これまでに家族や友人、恋人といった様々な人からいろいろなプレゼントを受け取ってきました。
中には苦笑いしてしまうようなものもありましたが、それでも自分のために少しでも時間を割いてくれた相手の気持ちを思うと、プレゼントをいただけるって本当に幸せなことだと思います。
私たち夫婦は私が社会人2年目、主人は博士課程2年目での入籍、別居婚という形で結婚生活をスタートしました。
主人の卒業をまっても良かったのですが、「結婚したら今以上にがんばれる」という彼の言葉の支えになれるのであれば早く席を入れたいという気持ちが私にはありました。
もともと、気持ちが優しく、何でもひとりでこなそうとしてしまう主人は、博士課程ということもあり、精神的に疲れている日々でした。
そんな中での別居だったので心配ではありましたが、主人の博士号取得が私の夢にもなっていたので、私も主人の近くで仕事が見つかるまではとそれまでどおりの生活をしていました。

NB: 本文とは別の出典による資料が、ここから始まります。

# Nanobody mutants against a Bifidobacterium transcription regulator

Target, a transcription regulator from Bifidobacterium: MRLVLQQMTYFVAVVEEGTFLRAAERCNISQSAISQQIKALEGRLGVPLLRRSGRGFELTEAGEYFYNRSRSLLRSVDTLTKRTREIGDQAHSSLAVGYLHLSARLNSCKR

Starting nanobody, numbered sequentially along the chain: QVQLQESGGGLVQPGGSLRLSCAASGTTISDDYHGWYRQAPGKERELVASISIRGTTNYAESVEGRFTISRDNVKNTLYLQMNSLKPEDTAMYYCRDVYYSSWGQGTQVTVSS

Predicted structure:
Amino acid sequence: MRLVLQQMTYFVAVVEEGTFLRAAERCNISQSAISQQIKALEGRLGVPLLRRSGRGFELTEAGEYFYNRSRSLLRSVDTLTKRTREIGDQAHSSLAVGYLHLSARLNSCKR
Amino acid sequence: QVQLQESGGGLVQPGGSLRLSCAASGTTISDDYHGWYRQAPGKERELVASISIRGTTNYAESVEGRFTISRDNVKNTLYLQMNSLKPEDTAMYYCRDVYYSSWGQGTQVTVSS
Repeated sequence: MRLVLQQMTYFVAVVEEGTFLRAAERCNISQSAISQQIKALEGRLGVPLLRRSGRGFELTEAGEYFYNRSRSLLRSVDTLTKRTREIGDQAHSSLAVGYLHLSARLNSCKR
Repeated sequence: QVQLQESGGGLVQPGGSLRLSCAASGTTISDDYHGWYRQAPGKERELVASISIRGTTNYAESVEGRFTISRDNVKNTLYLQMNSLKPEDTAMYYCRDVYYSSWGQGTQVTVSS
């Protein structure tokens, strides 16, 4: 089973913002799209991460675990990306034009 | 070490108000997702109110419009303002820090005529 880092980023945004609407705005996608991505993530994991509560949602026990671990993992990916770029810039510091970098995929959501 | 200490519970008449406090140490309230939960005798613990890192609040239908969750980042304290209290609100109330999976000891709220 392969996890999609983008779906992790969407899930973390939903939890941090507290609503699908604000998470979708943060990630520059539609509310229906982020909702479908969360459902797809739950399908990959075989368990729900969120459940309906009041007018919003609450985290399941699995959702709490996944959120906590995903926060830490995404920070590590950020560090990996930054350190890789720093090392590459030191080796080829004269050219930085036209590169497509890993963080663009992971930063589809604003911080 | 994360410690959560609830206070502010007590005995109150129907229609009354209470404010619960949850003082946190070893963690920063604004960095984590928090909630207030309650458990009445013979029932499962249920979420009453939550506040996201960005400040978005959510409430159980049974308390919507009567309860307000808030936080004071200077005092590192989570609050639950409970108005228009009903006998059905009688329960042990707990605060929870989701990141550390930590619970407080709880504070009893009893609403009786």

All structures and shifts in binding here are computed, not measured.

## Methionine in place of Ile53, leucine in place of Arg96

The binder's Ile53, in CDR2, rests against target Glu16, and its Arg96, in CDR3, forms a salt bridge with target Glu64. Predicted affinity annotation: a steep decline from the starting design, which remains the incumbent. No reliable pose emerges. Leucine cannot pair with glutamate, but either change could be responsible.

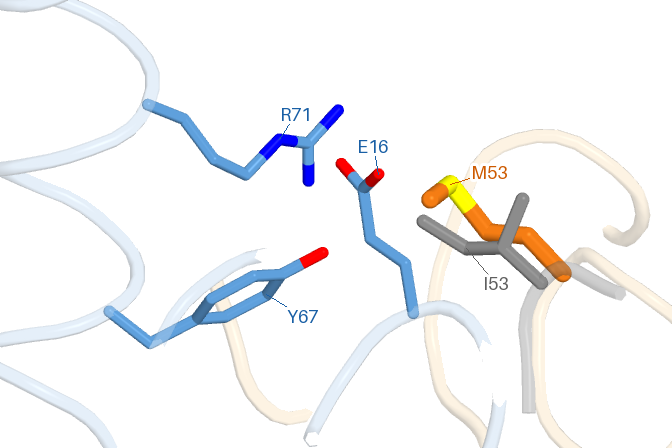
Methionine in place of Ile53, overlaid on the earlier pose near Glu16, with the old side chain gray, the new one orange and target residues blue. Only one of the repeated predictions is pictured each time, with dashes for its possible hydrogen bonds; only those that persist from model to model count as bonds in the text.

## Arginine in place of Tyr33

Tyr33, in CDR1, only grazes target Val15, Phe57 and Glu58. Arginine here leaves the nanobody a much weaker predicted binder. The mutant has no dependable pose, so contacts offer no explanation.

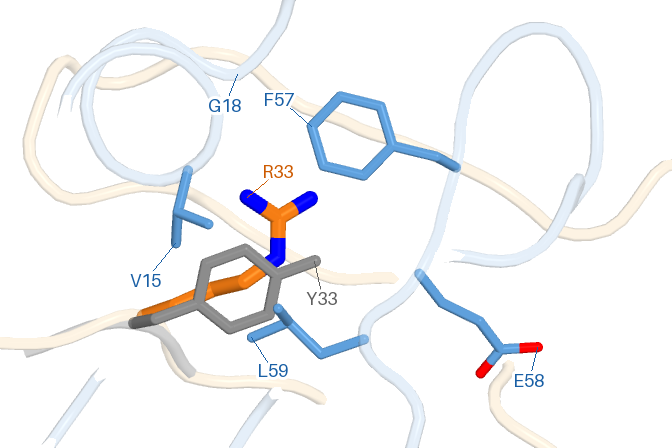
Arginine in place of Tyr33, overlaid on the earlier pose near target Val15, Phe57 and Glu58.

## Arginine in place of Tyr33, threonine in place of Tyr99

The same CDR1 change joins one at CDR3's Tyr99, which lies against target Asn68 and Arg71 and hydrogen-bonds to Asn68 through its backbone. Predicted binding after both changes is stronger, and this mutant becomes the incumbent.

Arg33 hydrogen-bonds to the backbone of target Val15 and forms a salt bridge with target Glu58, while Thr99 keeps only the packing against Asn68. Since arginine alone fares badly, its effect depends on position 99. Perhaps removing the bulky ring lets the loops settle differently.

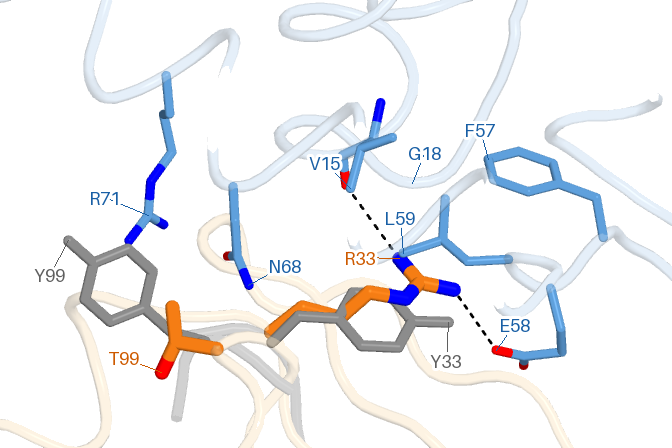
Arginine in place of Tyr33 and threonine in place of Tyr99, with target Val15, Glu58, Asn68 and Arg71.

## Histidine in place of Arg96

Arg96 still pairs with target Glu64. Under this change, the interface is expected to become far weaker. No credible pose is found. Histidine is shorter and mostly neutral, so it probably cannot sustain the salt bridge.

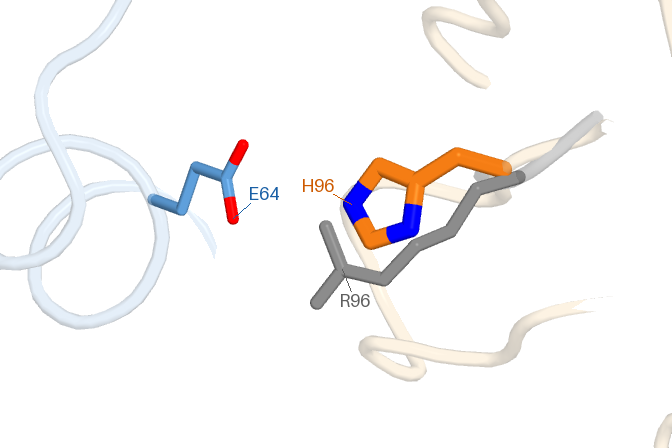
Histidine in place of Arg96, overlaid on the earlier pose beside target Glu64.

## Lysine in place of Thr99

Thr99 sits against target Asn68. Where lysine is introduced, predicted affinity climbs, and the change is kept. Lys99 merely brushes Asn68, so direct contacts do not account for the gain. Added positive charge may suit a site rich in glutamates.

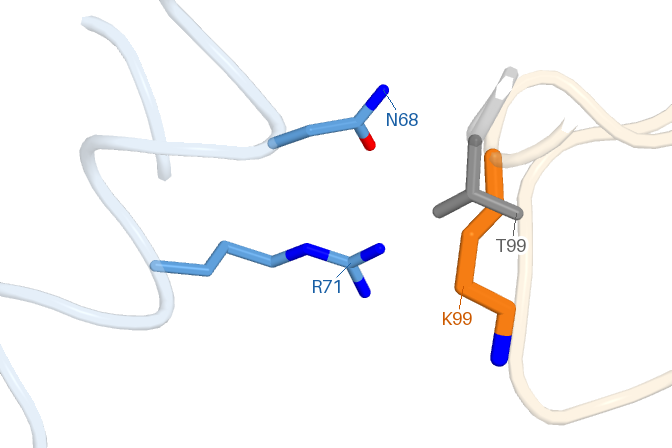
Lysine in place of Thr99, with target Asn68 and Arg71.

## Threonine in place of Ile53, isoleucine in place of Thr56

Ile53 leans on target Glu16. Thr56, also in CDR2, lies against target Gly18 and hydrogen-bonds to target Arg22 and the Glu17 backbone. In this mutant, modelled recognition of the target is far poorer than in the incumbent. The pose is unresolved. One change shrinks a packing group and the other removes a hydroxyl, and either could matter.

しかし、入籍して半年後、あと半年で卒業というところで主人は精神的に限界になってしまいました。
徐々に学校に行けなくなり、食欲もなく、不眠症がちになり徐々にやせていくのがわかりました。
最後の方は、連絡がつかないことがあり、私も仕事をしながら気が気でない毎日でした。
そんな折に運よく主人の近くで仕事が見つかり、面接を受け、転職先が決まりました。
その話をした際には乗り気だった主人ですが、いざ転職先での受け入れが決まったことを話すと「実はもう学校を辞めたい」といわれました。
それまでなるべく主人の役に立ちたいと近場での仕事を探したり、結婚式や新婚旅行はいつか余裕のできたときでいいと割り切ってきました。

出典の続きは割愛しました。